ちなみに考えなくても特色が出る人はいっぱいいます。おいらはダメダメなので脳で処理して特色を生み出さなければいけないのです。このアイデアはここからもうちょっとだけ水平思考させてから垂直に落としていきました。

Difficult order
めっさ面倒くさいオーダーを承る。この手の問題は下手うつと恨まれるんだけど、依頼主がやすやすと断りにくい人だったので、渋るそぶりなど微塵もみせずに受けることに。とはいっても専門的知識が必要な話だったので、その手の詳しい人を探すのに半日費やすことに。何人かにあたってみて、最も安心できる人経由で紹介してもらうことになったんだけど、内容とかその他の問題で仲介者が多いとトラブルにもなりやすいので、知人を依頼主に紹介して、専門家を紹介する1回目だけやってもらい、以降は依頼主と専門家でやりとりできるように依頼。

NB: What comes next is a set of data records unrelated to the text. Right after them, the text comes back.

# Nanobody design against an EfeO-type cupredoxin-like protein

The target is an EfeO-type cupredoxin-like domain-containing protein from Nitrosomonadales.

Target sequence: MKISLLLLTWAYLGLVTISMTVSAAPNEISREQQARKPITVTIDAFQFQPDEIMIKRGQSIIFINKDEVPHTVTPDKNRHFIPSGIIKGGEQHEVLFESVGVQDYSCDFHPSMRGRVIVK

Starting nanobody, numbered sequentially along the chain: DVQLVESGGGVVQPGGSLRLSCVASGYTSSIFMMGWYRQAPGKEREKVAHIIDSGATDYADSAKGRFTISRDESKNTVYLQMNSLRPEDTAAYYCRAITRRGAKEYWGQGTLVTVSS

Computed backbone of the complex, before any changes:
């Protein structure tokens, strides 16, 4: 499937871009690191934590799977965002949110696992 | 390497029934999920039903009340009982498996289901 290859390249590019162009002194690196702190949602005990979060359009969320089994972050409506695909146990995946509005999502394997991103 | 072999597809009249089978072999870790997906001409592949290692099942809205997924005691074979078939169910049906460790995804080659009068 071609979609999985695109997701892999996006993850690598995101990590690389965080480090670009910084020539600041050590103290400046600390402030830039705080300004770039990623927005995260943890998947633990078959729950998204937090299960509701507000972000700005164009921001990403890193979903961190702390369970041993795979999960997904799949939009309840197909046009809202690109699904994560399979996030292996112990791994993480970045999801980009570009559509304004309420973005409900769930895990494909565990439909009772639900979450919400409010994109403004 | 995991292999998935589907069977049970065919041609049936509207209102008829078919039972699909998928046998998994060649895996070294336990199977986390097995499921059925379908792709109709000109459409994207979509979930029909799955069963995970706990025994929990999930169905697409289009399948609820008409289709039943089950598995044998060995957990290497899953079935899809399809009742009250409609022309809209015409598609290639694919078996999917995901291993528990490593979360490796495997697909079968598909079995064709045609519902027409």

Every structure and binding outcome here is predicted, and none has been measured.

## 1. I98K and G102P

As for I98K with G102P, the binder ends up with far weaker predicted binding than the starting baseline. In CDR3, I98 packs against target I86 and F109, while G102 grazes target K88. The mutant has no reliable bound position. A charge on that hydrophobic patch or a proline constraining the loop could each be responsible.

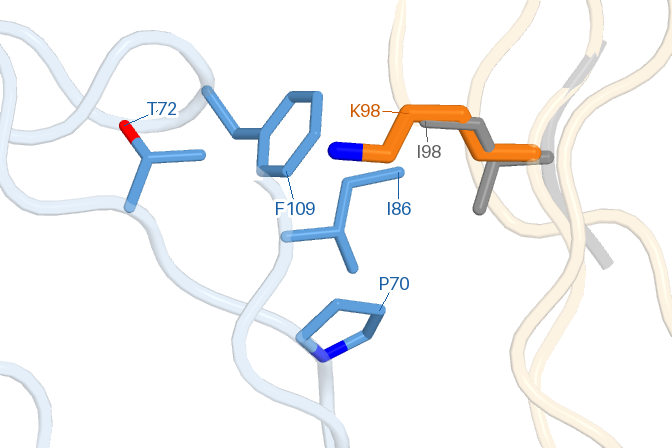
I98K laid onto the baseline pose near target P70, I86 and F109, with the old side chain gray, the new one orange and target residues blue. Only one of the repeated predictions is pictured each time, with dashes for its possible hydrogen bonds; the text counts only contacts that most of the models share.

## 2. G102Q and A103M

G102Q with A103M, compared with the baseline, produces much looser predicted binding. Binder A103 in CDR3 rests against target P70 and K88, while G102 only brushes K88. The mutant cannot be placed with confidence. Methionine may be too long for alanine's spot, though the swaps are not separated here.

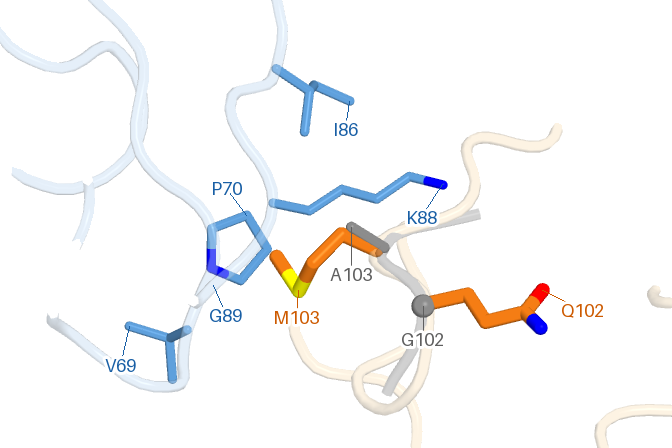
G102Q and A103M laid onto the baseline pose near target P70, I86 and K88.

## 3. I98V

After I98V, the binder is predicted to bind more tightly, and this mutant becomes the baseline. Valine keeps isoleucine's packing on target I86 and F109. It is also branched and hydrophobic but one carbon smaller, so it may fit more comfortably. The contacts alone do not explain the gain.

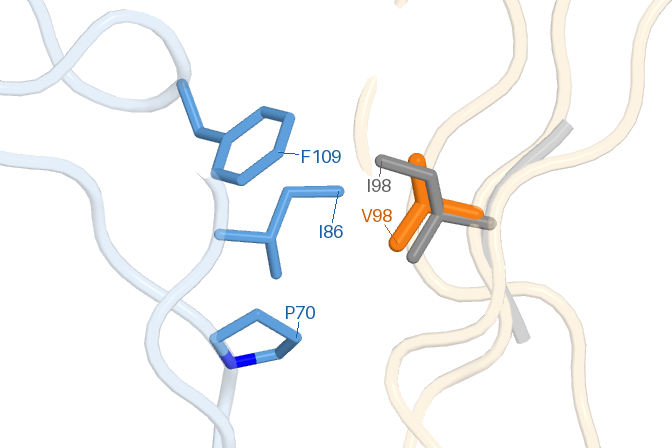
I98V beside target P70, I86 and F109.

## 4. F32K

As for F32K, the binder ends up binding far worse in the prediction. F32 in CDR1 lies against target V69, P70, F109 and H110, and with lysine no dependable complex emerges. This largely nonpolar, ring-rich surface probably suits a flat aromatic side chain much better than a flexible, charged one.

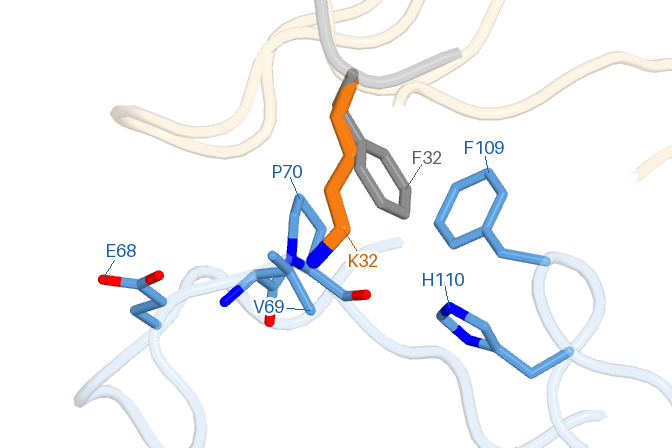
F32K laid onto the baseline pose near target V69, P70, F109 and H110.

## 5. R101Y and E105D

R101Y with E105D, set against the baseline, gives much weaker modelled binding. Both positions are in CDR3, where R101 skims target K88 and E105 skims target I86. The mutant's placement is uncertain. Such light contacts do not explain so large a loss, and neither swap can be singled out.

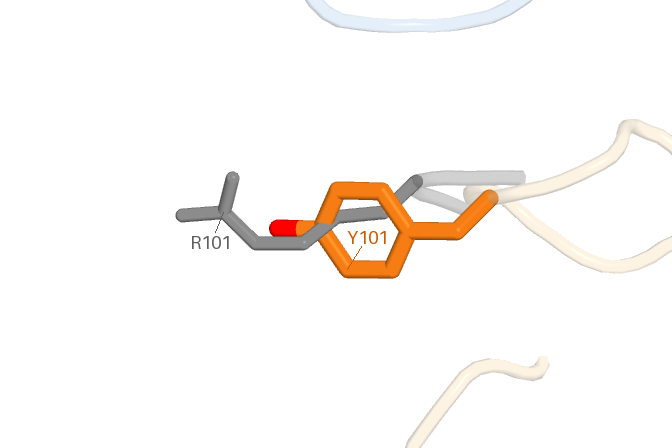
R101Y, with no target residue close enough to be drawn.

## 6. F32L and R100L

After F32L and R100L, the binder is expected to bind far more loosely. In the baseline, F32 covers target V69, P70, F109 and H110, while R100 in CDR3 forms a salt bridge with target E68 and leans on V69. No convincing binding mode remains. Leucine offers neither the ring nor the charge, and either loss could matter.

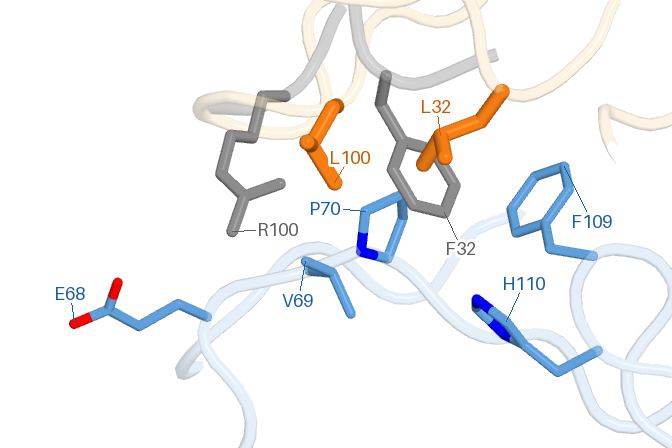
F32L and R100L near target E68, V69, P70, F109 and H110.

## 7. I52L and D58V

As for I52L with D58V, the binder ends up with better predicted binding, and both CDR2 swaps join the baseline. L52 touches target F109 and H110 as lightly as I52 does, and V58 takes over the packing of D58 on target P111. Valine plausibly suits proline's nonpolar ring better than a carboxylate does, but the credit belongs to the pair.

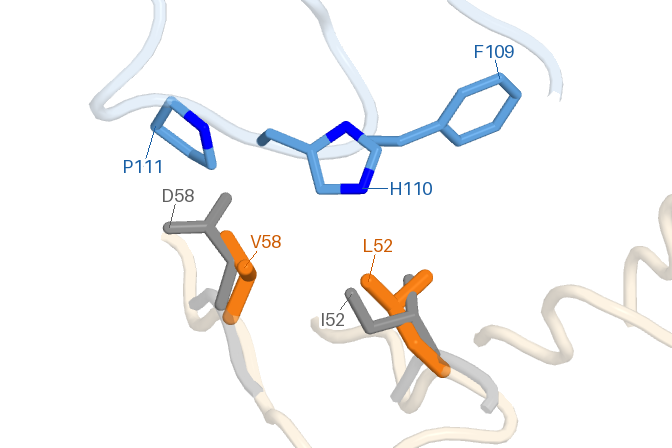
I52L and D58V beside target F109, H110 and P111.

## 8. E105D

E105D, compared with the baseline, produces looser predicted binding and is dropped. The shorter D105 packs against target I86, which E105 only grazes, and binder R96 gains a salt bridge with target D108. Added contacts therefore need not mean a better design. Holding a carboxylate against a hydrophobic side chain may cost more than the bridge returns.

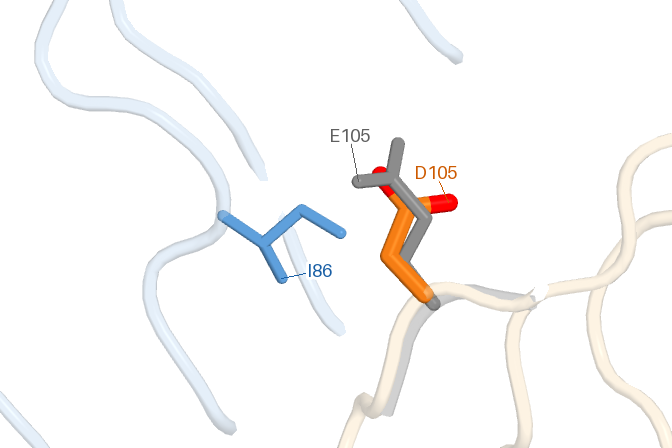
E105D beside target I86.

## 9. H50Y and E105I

こういう時に依頼主と専門家をいきなりヨーイドンでつけるのは難しい。自分と依頼主、自分と仲介者、仲介者と専門家には関係が存在してて、そこには一定量の信頼関係があるけれど、スタートの時点では依頼主と専門家にはないわけだから、そこは最低限のコネクティングは必要。
一方でつなげる作業をしたあとに、それ以上そこに滞在し続けるのは手間と時間ばかりかかるわけだから、作業導線はシンプルにこしたことはない。

そこで考えるのは、ユーザーと、そのユーザーに興味をもって欲しい何かをつなげる作業も基本的には同じ考えに基づけるということ。興味を持ってもらう入口は多少の複雑さ・・・というか手順の多さは必然で、それをいかに後半シンプルにするかということ。もちろん手順の多さは煩雑さではなく、あくまでも必要な手順である必要はあるんだけどね。近しい考え方として、結局全体で見ればやってることは複雑だけど、実際の当事者はこの一部分だけ見ることで楽しめるようにする、とか。

とまあ、日々起きていることなんかも、けっこう思考の対象になってたりして、誰もいないときにブツブツいってたり、ボーっとしてたりするときは大体こんなこと考えてたりします。